In a black and white television skit, a very young black girl and Lonny Flash, an unemployed actor and one of the hunters, ask the question: How do you recognize a Nazi? Yolanda answers 1) By the raised arm salute; 2) white people; 3) white people; 4) white people. Lonny corrects her and says that all white people are not Nazis, but she insists that all Nazis are white people. And indeed, the Nazis, whether German war criminals or their young American followers are white people who inhabit a world of “America First,” Confederate flag-draped Fourth of July barbecues, alt-right meetings, right-wing Republican fundraisers, Aryan Nations-dominated prisons, trans-national corporate capitalism or segments of the American government. Time and again the Nazis respond, “But we are Americans just like you.” When a Jewish couple is separated from their child on the ramp at Auschwitz, we cannot help but think of INS’s immigration policies on our Southern border. The central plot revealed in the latter half of the season involves the genocide of America’s brown people by feeding them a sugar substitute, just as some African-American critics have long contended that white America flooded the ghetto with drugs in another attempted genocide

Thus, the most striking aspect of Hunters may be that this Holocaust story is chocked full of African-American characters, and not just because Jordan Peele is one of the executive producers. Two of Jonah’s three best neighborhood friends are black – he is sweet on the young woman.
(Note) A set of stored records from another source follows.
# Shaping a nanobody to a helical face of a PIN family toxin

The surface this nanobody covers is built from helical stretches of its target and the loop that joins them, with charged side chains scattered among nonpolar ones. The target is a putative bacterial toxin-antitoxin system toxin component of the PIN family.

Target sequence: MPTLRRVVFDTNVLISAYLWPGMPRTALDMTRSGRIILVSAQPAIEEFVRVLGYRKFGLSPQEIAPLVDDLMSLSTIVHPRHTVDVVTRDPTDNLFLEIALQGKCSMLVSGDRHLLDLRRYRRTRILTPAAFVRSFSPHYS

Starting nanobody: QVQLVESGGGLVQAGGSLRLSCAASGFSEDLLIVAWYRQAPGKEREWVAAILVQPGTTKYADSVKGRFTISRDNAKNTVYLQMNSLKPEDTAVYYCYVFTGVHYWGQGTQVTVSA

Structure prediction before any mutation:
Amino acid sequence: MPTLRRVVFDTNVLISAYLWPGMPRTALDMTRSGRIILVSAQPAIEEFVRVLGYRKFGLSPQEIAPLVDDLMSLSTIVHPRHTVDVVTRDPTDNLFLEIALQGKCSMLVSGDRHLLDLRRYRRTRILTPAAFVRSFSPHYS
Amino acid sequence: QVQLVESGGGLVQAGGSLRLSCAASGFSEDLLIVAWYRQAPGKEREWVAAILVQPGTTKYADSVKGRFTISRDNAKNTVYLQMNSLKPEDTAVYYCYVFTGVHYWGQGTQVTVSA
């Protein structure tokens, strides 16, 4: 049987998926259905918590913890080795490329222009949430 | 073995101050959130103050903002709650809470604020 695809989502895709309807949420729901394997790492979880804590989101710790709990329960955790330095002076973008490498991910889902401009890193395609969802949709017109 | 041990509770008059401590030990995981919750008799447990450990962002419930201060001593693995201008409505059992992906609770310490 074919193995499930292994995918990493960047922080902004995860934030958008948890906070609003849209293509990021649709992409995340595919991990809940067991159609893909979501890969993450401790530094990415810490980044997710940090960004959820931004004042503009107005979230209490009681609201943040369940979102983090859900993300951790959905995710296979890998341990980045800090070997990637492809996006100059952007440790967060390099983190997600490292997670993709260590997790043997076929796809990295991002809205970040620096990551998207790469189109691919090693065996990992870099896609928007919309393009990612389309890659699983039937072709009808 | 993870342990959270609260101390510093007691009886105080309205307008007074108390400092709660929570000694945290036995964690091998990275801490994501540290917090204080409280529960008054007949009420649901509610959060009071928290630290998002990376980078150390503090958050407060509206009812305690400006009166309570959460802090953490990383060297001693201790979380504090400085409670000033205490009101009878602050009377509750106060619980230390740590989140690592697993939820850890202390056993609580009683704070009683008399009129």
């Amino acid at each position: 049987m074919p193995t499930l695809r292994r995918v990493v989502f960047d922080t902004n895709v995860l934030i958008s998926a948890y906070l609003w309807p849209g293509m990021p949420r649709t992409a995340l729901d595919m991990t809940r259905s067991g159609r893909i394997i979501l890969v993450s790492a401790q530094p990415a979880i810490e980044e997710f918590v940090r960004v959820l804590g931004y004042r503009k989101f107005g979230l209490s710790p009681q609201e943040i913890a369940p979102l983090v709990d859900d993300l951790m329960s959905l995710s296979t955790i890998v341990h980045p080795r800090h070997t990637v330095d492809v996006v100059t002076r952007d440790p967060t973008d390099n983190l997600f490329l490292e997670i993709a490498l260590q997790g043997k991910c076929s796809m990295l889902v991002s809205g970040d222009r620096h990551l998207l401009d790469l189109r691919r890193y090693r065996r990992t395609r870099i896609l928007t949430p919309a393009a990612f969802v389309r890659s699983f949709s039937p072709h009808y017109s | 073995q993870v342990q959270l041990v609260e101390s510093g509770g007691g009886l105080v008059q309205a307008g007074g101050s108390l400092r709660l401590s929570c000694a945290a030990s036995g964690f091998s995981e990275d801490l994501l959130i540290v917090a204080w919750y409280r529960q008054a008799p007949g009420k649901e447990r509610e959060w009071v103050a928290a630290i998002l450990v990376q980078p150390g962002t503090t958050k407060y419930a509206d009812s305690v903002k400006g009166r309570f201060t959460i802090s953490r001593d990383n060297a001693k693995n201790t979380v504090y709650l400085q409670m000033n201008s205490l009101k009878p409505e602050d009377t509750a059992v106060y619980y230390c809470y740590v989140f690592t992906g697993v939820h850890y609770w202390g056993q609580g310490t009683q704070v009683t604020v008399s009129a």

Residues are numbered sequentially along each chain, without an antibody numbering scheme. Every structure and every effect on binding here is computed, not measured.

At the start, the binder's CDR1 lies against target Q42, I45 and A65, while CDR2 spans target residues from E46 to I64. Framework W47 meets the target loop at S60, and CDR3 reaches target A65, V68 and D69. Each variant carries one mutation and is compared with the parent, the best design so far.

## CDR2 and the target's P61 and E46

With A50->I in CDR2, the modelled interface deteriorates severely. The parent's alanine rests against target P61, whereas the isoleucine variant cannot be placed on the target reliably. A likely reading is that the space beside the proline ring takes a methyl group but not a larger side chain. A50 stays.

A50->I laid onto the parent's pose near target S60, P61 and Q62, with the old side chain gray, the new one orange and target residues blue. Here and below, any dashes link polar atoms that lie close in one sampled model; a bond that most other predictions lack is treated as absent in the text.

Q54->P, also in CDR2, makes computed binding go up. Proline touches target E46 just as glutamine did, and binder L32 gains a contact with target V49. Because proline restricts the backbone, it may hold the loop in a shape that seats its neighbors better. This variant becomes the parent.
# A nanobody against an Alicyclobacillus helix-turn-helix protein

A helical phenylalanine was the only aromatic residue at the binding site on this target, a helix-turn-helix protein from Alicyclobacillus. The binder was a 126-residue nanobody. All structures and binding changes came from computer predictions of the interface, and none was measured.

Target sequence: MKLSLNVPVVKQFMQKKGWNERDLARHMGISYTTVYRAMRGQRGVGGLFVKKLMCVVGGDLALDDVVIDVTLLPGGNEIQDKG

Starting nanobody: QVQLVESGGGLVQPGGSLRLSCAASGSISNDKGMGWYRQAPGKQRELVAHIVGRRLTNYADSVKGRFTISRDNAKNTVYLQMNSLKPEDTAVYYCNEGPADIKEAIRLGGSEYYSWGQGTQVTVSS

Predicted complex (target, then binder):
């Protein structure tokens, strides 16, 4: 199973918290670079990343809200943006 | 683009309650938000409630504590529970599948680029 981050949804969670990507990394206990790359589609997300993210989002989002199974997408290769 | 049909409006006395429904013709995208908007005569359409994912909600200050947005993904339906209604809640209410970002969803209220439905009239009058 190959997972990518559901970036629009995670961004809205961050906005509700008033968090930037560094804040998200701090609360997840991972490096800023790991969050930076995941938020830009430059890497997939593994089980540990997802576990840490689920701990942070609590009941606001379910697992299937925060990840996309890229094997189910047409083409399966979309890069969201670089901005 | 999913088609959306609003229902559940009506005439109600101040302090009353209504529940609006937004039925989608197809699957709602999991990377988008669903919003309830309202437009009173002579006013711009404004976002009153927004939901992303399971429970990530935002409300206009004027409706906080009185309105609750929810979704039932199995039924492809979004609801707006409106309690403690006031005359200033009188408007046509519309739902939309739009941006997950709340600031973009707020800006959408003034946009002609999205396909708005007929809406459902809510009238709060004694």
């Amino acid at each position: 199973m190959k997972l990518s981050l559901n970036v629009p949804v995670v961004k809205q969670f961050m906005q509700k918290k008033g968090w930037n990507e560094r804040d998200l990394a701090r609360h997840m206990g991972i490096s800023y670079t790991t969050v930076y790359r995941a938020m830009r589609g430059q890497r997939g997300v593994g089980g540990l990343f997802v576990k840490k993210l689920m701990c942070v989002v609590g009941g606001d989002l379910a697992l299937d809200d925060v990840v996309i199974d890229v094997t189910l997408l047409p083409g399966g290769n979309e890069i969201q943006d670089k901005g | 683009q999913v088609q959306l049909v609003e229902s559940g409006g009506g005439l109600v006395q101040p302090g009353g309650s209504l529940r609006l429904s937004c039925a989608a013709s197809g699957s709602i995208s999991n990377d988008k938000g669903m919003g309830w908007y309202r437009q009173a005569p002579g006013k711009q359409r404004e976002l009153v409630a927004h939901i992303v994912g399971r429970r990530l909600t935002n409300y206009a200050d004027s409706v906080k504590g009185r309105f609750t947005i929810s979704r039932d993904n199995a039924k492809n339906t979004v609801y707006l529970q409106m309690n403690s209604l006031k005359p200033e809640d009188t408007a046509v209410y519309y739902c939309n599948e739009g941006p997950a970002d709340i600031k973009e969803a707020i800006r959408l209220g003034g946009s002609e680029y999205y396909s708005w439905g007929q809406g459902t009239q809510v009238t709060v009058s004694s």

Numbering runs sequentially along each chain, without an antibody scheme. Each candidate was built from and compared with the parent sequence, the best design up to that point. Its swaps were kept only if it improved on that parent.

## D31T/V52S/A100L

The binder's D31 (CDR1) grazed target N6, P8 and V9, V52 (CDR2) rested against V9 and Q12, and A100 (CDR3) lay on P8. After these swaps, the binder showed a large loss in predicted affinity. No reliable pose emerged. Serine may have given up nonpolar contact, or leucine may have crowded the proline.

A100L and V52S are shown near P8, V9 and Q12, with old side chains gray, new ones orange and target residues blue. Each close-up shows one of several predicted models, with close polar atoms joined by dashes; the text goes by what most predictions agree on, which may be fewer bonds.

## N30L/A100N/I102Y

Also an African-American is the female FBI detective, Millie Morris, who is on the trail of both the hunters and the Nazis, but has trouble admitting her sexual preference to her deeply religious family. Several other black Americans become victims of American Nazis. And finally, the hunters themselves are an inter-racial group, including a young black woman with an Angela Davis Afro, an Asian-American Vietnam war vet with PST, a middle-aged Catholic nun, another elderly couple who survived Auschwitz, as well as the aforementioned Jewish actor and group leader. In fact, in their color-blind racial harmony, the hunters represent an inter-racial utopia that also finds expression in a joyous dance sequence on Coney Island to a Bee Gees tune from Saturday Night Fever, and in the general image of New York.

Some critics have complained that the last episode’s major reveal stretches credulity, but series author David Weil probably lifted the idea from Edgar Hilsenrath’s satirical novel, The Nazi and the Barber (1971), the black comedy that demonstrates that even racists, like their human forefathers in Nineveh, may have the capacity to repent and are then deserving of mercy.